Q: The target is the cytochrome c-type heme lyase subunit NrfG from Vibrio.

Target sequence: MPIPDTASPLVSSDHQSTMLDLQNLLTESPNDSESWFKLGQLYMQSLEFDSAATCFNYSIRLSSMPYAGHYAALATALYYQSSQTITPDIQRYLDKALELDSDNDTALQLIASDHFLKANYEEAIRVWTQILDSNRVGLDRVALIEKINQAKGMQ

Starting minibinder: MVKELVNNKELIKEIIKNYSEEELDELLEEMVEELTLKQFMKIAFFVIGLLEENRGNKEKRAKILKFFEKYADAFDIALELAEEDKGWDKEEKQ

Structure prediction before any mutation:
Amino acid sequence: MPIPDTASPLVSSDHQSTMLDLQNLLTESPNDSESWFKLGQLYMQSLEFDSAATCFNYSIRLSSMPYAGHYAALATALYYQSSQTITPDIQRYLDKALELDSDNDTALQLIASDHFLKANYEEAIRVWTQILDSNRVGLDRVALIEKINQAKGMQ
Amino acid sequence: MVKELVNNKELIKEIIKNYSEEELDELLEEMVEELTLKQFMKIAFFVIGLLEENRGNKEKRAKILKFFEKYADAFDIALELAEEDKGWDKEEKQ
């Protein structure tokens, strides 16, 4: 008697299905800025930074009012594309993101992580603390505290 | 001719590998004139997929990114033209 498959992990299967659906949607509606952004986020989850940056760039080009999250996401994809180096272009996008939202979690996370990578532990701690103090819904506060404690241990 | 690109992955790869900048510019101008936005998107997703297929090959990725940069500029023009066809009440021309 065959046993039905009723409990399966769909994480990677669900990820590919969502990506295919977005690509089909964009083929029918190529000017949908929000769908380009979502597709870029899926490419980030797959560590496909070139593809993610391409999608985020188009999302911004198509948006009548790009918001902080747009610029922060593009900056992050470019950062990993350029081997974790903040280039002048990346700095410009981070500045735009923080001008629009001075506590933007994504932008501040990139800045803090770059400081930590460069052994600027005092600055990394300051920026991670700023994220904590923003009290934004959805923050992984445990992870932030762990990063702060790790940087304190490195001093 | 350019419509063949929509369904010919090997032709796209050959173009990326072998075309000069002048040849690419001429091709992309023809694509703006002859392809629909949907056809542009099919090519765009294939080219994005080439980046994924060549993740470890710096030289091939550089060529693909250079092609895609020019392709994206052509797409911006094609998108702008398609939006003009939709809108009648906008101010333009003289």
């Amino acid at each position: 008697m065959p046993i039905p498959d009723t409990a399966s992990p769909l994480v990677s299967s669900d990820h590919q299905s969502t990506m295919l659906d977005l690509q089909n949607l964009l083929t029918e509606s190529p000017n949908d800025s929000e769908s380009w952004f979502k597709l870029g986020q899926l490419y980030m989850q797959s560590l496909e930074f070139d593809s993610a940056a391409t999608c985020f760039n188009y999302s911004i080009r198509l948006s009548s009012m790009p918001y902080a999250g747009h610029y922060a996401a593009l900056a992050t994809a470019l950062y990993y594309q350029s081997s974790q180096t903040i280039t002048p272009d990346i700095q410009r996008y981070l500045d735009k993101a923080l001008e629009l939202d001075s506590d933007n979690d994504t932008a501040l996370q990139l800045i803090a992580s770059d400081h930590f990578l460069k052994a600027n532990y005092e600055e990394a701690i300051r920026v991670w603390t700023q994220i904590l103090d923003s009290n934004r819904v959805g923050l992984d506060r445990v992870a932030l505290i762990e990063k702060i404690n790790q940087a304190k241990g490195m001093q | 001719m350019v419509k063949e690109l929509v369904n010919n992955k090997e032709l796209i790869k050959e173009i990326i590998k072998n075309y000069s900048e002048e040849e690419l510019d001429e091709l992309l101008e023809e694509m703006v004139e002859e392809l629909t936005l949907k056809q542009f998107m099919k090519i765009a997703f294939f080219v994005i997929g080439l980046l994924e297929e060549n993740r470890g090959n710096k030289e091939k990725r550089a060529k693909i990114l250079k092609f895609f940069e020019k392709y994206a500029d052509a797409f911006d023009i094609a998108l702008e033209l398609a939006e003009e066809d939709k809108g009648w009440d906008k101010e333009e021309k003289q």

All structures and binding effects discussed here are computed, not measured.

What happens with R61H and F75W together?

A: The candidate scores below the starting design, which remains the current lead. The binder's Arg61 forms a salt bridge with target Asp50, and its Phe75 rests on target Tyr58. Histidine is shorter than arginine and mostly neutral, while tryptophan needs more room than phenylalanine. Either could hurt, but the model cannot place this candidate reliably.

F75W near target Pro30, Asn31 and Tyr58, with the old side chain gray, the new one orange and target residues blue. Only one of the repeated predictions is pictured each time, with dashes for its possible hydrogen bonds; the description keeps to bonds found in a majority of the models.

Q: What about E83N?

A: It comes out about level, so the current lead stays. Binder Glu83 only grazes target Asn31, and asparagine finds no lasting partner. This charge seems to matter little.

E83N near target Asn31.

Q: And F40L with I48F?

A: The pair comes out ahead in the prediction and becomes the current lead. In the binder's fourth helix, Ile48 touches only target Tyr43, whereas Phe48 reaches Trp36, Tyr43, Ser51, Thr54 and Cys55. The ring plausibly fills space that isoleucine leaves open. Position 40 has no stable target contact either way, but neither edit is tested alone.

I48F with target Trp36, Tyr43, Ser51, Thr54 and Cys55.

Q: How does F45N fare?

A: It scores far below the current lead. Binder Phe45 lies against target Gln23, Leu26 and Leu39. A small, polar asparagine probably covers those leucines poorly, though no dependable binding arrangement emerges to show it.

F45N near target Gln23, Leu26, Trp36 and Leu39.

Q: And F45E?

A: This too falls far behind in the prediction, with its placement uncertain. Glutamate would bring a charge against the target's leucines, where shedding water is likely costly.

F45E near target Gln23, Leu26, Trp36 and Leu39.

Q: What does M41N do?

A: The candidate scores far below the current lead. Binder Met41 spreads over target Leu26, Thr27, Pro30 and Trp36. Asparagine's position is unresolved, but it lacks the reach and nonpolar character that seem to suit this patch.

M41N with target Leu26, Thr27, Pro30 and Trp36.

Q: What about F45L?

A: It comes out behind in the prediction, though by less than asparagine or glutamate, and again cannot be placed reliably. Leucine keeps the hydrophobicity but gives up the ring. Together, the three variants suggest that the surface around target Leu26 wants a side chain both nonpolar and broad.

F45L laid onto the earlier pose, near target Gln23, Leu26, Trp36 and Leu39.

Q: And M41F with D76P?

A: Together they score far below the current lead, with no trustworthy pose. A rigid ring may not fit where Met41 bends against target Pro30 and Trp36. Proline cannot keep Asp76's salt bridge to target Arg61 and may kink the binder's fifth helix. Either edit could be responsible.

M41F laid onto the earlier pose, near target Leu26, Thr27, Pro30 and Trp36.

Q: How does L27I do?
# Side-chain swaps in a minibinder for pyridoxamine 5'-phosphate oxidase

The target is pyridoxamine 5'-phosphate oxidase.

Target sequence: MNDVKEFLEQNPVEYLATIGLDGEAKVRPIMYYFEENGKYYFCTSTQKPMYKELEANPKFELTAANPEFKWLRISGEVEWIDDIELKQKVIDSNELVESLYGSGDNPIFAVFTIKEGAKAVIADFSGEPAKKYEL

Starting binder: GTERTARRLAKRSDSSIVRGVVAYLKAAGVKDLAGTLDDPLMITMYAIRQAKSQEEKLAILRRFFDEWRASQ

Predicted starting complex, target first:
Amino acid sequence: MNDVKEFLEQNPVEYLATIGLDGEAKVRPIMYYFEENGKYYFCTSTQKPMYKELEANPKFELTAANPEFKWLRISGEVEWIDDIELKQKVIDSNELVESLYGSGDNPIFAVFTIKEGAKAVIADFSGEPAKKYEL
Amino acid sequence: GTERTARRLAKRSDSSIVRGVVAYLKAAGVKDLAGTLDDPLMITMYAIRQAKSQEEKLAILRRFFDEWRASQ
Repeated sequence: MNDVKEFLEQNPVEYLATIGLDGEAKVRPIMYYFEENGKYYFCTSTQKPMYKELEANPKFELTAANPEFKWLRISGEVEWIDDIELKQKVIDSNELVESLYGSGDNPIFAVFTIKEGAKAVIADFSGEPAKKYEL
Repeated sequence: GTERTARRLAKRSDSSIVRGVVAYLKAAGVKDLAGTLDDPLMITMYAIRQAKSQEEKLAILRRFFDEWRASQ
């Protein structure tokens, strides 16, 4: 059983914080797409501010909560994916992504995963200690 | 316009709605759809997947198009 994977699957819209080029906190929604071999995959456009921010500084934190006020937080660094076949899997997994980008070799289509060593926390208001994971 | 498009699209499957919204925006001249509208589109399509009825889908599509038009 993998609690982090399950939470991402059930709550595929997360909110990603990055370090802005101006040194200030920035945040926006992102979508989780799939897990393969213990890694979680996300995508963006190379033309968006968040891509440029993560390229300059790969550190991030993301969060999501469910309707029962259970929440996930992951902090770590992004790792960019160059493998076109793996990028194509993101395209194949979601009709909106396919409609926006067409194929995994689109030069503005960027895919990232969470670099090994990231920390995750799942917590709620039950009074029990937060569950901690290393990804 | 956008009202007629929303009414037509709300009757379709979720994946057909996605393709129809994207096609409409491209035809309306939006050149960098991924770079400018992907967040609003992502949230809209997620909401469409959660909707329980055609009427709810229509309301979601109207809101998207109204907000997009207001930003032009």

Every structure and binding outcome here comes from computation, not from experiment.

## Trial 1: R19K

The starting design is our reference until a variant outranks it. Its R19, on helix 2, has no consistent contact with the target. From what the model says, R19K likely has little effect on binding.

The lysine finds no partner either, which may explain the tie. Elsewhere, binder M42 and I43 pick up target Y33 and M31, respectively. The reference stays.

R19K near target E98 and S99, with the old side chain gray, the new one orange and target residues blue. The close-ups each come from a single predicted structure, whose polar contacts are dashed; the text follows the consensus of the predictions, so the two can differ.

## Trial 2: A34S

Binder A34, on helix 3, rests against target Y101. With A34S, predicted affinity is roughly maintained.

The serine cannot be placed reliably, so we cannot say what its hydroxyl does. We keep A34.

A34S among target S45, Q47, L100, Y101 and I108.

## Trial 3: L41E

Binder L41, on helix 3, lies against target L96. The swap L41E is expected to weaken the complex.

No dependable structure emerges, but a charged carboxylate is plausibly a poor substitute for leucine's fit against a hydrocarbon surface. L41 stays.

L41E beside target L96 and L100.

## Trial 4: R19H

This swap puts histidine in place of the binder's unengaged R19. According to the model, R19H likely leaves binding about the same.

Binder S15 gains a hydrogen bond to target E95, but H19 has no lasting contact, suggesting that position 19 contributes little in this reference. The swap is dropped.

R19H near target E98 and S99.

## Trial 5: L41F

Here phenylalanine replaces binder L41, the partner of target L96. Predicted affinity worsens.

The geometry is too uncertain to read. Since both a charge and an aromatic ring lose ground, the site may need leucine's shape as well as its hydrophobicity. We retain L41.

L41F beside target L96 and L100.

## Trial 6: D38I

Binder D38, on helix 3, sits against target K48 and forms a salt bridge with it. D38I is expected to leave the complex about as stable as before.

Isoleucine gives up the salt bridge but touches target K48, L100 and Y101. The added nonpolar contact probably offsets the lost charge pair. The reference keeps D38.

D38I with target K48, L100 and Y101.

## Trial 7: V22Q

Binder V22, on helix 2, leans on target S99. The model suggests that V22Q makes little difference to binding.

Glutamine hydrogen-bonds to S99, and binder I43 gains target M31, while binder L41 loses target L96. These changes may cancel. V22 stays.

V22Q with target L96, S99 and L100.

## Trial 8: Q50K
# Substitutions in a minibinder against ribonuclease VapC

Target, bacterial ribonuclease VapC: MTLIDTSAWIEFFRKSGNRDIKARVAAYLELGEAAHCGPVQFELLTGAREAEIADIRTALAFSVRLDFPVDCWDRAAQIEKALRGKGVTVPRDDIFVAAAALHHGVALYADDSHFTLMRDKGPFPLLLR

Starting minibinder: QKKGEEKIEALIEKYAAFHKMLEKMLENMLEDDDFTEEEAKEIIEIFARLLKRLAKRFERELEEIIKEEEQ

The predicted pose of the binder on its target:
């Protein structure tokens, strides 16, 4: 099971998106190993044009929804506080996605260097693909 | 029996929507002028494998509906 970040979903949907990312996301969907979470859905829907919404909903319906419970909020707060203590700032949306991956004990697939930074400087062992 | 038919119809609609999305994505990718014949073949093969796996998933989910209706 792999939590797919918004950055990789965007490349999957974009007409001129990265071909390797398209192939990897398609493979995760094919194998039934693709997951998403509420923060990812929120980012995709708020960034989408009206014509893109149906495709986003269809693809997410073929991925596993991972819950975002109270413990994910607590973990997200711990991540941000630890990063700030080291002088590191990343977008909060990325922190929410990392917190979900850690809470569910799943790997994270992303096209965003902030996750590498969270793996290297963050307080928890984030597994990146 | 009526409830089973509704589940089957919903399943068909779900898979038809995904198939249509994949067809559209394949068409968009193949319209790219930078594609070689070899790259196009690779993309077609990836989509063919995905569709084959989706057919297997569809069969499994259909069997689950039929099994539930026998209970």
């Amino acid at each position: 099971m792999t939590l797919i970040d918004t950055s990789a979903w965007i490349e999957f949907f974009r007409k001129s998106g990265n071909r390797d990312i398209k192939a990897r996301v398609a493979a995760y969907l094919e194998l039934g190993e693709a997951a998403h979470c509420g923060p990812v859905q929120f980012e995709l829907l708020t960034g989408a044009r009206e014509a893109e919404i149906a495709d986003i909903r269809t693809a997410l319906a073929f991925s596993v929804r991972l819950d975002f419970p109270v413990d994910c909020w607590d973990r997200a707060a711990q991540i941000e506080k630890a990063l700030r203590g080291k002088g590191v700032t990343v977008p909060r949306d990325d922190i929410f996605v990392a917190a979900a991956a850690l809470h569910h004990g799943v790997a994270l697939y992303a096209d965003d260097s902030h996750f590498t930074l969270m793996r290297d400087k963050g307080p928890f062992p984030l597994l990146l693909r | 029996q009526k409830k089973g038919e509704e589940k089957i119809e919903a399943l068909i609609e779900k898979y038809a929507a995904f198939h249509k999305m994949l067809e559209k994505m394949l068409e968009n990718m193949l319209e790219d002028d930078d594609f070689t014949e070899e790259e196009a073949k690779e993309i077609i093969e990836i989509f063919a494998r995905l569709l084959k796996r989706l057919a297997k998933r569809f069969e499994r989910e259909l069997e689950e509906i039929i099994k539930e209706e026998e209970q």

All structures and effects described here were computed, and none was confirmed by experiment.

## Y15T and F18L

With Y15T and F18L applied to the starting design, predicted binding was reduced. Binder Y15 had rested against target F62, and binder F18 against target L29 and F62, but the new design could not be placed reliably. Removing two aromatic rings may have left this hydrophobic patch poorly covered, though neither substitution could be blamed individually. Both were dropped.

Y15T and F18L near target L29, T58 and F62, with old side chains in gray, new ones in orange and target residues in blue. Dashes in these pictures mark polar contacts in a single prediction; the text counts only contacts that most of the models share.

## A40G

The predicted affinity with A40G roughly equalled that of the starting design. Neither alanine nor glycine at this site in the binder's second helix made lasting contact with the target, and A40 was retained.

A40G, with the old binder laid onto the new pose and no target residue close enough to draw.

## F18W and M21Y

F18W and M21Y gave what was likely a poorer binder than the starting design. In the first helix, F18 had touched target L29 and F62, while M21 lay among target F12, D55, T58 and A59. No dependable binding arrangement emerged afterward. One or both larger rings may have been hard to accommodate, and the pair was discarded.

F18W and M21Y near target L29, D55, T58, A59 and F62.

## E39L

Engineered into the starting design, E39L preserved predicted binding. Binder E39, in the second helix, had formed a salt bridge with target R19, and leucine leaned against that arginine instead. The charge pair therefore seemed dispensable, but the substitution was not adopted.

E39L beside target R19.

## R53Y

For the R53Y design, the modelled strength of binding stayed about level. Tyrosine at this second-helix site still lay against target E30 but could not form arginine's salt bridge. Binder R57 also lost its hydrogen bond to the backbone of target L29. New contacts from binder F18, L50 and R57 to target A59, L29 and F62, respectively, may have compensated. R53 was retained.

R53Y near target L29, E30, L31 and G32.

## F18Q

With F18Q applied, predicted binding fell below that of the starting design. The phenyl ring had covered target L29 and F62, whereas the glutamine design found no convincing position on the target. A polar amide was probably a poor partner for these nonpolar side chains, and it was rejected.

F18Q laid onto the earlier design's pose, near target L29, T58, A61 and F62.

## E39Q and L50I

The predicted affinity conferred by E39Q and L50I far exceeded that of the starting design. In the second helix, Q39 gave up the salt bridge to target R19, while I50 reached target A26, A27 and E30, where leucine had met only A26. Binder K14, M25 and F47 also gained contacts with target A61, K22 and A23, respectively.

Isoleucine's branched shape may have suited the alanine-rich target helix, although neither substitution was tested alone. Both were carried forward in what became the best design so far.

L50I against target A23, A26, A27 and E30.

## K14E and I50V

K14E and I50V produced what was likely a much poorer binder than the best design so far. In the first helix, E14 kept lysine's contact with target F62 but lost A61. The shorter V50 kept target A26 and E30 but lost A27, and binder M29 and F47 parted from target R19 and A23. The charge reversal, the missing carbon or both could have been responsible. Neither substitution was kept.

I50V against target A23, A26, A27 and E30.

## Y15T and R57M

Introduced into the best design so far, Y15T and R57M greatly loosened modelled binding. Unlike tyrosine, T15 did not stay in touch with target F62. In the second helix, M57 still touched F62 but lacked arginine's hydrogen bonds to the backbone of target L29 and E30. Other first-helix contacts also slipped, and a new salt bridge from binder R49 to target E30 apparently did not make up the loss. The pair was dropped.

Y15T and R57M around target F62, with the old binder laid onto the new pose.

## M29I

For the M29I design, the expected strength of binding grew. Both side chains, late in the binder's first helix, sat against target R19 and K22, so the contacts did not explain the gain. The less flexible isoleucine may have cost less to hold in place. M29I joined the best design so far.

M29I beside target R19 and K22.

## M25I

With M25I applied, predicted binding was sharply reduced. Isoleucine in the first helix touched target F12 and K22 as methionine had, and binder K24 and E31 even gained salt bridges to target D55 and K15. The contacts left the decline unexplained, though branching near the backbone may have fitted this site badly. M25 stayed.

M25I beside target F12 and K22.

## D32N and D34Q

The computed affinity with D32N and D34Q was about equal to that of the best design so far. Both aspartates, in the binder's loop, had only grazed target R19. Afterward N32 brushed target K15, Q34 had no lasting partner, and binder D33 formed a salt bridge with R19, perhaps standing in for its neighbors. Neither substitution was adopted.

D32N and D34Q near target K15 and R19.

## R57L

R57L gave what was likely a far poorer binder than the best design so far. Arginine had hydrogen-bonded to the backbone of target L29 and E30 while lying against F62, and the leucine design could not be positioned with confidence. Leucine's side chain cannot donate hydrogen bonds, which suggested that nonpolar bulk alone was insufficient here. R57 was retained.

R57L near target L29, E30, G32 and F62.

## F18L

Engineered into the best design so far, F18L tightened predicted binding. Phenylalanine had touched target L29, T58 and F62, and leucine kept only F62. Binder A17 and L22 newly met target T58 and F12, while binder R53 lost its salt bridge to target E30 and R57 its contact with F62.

◆ **REQUIRED WORK**:
The range runs from the line above containing "L41F beside target L96 and L100." to the line containing "Binder D38, on", inclusive. Restate those lines word for word and no others.

◆ **WRITTEN SOLUTION**:
L41F beside target L96 and L100.

## Trial 6: D38I

Binder D38, on helix 3, sits against target K48 and forms a salt bridge with it. D38I is expected to leave the complex about as stable as before.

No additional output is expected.